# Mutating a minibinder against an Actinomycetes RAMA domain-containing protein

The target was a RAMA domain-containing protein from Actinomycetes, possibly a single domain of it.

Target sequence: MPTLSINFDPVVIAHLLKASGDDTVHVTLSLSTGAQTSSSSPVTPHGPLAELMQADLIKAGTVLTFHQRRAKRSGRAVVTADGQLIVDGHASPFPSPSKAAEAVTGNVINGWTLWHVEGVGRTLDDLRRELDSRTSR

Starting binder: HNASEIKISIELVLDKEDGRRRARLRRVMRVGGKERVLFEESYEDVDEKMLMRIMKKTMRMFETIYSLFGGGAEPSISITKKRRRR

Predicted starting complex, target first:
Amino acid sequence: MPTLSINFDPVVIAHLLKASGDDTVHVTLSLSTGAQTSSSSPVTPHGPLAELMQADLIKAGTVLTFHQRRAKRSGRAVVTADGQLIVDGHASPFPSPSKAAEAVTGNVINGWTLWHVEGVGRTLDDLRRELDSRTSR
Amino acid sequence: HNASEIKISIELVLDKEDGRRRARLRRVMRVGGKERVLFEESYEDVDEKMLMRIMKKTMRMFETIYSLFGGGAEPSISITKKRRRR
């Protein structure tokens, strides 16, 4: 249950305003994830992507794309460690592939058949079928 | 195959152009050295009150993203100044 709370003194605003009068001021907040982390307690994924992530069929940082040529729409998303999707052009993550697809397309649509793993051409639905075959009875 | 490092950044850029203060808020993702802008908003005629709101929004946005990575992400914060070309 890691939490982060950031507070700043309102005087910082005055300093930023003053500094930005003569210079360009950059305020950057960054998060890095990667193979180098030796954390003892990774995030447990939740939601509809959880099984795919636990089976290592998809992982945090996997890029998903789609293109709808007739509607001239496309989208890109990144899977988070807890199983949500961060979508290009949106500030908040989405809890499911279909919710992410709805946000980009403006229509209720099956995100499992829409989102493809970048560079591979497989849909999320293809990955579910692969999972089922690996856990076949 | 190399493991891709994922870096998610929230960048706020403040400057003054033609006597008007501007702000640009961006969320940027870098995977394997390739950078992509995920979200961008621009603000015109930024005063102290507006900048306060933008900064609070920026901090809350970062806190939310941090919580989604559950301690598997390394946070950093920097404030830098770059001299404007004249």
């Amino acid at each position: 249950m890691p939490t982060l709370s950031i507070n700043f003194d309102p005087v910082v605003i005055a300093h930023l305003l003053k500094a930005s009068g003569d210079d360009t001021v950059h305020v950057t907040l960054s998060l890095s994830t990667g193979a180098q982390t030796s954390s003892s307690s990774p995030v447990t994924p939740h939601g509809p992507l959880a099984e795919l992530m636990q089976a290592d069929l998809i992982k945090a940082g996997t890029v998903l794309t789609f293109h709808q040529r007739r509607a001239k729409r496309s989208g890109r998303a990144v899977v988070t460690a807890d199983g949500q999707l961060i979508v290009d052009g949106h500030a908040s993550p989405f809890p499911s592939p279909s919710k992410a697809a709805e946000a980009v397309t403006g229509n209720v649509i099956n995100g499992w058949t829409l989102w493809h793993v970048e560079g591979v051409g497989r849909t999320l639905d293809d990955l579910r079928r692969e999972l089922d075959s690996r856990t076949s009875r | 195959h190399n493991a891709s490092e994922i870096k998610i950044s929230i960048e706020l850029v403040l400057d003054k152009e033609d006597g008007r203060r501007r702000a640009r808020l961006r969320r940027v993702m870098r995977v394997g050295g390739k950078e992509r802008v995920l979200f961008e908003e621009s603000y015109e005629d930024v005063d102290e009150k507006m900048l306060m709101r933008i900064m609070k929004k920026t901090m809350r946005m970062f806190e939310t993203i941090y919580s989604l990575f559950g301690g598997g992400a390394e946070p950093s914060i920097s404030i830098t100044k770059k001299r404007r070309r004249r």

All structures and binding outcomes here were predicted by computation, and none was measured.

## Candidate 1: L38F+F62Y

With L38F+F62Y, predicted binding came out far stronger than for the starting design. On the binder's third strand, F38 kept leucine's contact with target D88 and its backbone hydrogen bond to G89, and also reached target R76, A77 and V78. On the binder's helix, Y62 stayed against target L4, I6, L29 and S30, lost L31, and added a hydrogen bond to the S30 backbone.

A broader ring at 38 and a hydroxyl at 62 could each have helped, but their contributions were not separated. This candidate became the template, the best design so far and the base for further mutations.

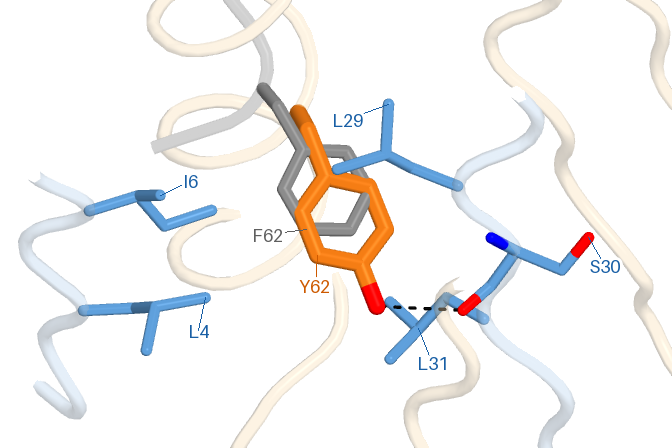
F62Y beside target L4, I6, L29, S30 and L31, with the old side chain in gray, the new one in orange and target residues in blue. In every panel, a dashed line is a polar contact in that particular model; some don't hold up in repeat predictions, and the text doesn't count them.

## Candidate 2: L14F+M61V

Work order:
Both end lines included, restate word for word the lines above from the line with "acid at each" to the line with "## Candidate 1: L38F+F62Y", and nothing else.

Problem solution:
């Amino acid at each position: 249950m890691p939490t982060l709370s950031i507070n700043f003194d309102p005087v910082v605003i005055a300093h930023l305003l003053k500094a930005s009068g003569d210079d360009t001021v950059h305020v950057t907040l960054s998060l890095s994830t990667g193979a180098q982390t030796s954390s003892s307690s990774p995030v447990t994924p939740h939601g509809p992507l959880a099984e795919l992530m636990q089976a290592d069929l998809i992982k945090a940082g996997t890029v998903l794309t789609f293109h709808q040529r007739r509607a001239k729409r496309s989208g890109r998303a990144v899977v988070t460690a807890d199983g949500q999707l961060i979508v290009d052009g949106h500030a908040s993550p989405f809890p499911s592939p279909s919710k992410a697809a709805e946000a980009v397309t403006g229509n209720v649509i099956n995100g499992w058949t829409l989102w493809h793993v970048e560079g591979v051409g497989r849909t999320l639905d293809d990955l579910r079928r692969e999972l089922d075959s690996r856990t076949s009875r | 195959h190399n493991a891709s490092e994922i870096k998610i950044s929230i960048e706020l850029v403040l400057d003054k152009e033609d006597g008007r203060r501007r702000a640009r808020l961006r969320r940027v993702m870098r995977v394997g050295g390739k950078e992509r802008v995920l979200f961008e908003e621009s603000y015109e005629d930024v005063d102290e009150k507006m900048l306060m709101r933008i900064m609070k929004k920026t901090m809350r946005m970062f806190e939310t993203i941090y919580s989604l990575f559950g301690g598997g992400a390394e946070p950093s914060i920097s404030i830098t100044k770059k001299r404007r070309r004249r």

All structures and binding outcomes here were predicted by computation, and none was measured.

## Candidate 1: L38F+F62Y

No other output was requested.